Voorzitter. De grootste boosdoener blijft roken. Roken is nog steeds de belangrijkste oorzaak van ziekte en sterfte in Nederland. Ter voorbereiding op dit debat hebben wij twee rondetafels georganiseerd. De ene ging over beweegarmoede en de andere, afgelopen week, ging over leefstijlpreventie, met name ingezoomd op een gezonde voedselomgeving. Als sportfanaat blijf ik ervoor strijden dat we meer moeten gaan bewegen. Dat is evident. Ik denk dat mijn collega's hier dat allemaal met me delen. Ik vraag dus naar de koppeling met het Nationaal Sportakkoord. Kan de Staatssecretaris daar een reflectie op geven?

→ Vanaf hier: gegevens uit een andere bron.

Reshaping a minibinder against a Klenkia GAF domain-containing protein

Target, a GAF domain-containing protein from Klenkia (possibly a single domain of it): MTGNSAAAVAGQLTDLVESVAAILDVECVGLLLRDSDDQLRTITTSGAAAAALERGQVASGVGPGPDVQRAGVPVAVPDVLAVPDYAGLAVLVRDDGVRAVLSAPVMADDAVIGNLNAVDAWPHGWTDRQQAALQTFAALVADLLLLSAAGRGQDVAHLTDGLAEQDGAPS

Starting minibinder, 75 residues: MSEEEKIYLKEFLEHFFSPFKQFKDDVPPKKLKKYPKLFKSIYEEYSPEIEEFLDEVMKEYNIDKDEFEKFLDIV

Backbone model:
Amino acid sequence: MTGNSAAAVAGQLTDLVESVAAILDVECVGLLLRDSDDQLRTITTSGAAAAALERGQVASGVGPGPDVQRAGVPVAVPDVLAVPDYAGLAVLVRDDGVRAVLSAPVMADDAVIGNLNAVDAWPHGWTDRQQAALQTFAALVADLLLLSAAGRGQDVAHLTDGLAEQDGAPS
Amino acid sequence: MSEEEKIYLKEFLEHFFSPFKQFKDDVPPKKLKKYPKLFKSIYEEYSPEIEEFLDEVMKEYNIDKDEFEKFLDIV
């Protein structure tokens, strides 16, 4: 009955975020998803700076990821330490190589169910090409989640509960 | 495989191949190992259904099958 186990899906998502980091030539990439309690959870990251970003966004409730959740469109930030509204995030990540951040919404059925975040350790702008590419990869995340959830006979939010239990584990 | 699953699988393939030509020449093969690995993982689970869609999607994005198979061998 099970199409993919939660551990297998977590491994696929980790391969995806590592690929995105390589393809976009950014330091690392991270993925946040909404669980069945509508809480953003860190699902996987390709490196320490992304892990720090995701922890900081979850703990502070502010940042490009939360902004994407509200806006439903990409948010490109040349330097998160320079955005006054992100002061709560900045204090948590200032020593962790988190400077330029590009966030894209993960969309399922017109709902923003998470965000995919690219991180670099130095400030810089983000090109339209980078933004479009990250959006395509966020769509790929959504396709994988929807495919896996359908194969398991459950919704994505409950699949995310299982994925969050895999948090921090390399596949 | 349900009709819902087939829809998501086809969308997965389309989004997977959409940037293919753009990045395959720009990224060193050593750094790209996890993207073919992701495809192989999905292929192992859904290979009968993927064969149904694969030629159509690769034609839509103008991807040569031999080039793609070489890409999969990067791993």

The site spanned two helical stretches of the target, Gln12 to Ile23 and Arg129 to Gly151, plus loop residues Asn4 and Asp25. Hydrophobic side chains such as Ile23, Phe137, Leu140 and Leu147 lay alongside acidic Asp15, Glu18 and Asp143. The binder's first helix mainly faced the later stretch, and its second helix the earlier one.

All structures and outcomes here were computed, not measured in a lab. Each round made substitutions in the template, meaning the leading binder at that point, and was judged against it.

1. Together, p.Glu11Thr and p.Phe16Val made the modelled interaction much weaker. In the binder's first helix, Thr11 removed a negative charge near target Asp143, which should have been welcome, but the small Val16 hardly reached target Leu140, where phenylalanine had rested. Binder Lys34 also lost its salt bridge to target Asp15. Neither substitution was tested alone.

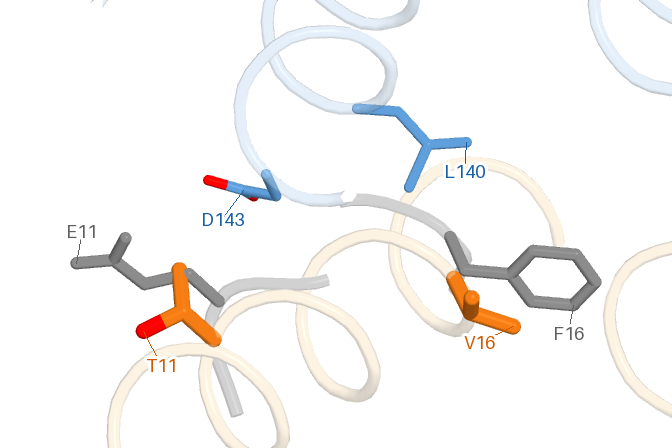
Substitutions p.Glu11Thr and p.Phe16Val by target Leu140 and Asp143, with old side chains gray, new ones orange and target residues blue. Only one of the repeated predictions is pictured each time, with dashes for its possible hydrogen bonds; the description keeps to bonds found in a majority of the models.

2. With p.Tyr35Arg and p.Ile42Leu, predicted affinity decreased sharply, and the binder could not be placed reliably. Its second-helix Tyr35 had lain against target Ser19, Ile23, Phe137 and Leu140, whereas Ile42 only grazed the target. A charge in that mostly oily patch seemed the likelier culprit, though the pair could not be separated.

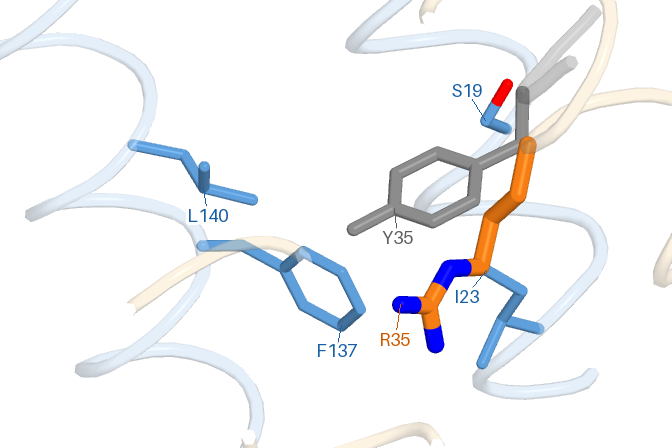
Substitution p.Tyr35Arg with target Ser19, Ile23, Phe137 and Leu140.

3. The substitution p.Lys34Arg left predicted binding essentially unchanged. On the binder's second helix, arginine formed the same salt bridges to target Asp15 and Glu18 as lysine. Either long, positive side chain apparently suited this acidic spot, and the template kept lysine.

Vandaag wil ik het verder over voeding hebben. Ik zal daar dus ook mee doorgaan. Ongezonde voeding veroorzaakt 8,1% van de ziektelast en 6 miljard aan zorgkosten. Onze stelling is dat een fundamentele verandering in onze voedselomgeving nodig is. Ik denk dat we een grote klapper kunnen maken in en om de supermarkt, omdat jong en oud daar komen. De afgelopen jaren hebben de afspraken over productverbetering namelijk niet echt geleid tot veel gezondere producten. Het opbouwen van smaak, met het toevoegen van suiker en zout, is veel makkelijker dan het omgekeerde proces, het afbouwen. Dat duurt al jaren. Producenten en supermarkten zijn namelijk bang dat ze klanten verliezen, want als jouw product aan smaak verliest, kan de consument zo naar de concurrent gaan. Daarom is een gelijk speelveld nodig, maar wel met een sturende rol van de overheid. Nu is er een nieuwe aanpak van het RIVM om producten te verbeteren, maar wat zijn nu de vervolgstappen volgens het kabinet? Want uiteindelijk moeten we het toch samen met de markt doen; het is een publiek-private samenwerking. Ik heb gesproken met supermarkten en producenten. Zij geven eigenlijk allemaal aan dat ze snel aan de slag willen met de Nutri-Score, maar dat ze wachten op een go van het ministerie. Volgens mij is het hoog tijd om dit proces te versnellen. Wat is nu de status van het implementatieproces van de Nutri-Score in Nederland? Want in Frankrijk werkt het. Bent u van plan om de Nutri-Score ooit verplicht te stellen?

Voorzitter. We zien heel veel marketing gericht op kinderen, maar ook veel aanbiedingen van ongezond eten. Dat maakt het natuurlijk best lastig om een gezonde keuze te maken. Daar hebben collega's ook al aandacht aan besteed. Onze kinderen krijgen veel sluikreclame binnen via de socials. Mijn vraag aan de Staatssecretaris is: ziet u een opening om hierover het gesprek op gang te brengen, om toch ook iets met de reclame via de socials te doen? Ik doe even aan omdenken: kunnen we marktpartijen niet meer ruimte geven om gezond eten te promoten? Want Europese regels geven nu aan dat je pas een gezondheidsclaim mag doen bij een zout- of suikerreductie van 30%. Ik ben het daar wel mee eens, maar zijn er geen manieren om hier toch wat handiger mee om te gaan? Kijk bijvoorbeeld naar Zwitserland, waar men tijdelijke claims van een jaar toestaat. Is de Staatssecretaris bereid om dit in kaart te brengen? Kunnen we deze claims bijvoorbeeld koppelen aan de nieuwe aanpak van productverbetering, zodat je, als je doelstellingen haalt, daar eerder tijdelijk – en «tijdelijk» staat dan tussen haakjes – over mag communiceren? Ik zou deze suggestie zien als een extra prikkel, want ik vind het wel goed als een leerling van een onvoldoende richting een voldoende gaat. Dat wil je natuurlijk ergens stimuleren en belonen.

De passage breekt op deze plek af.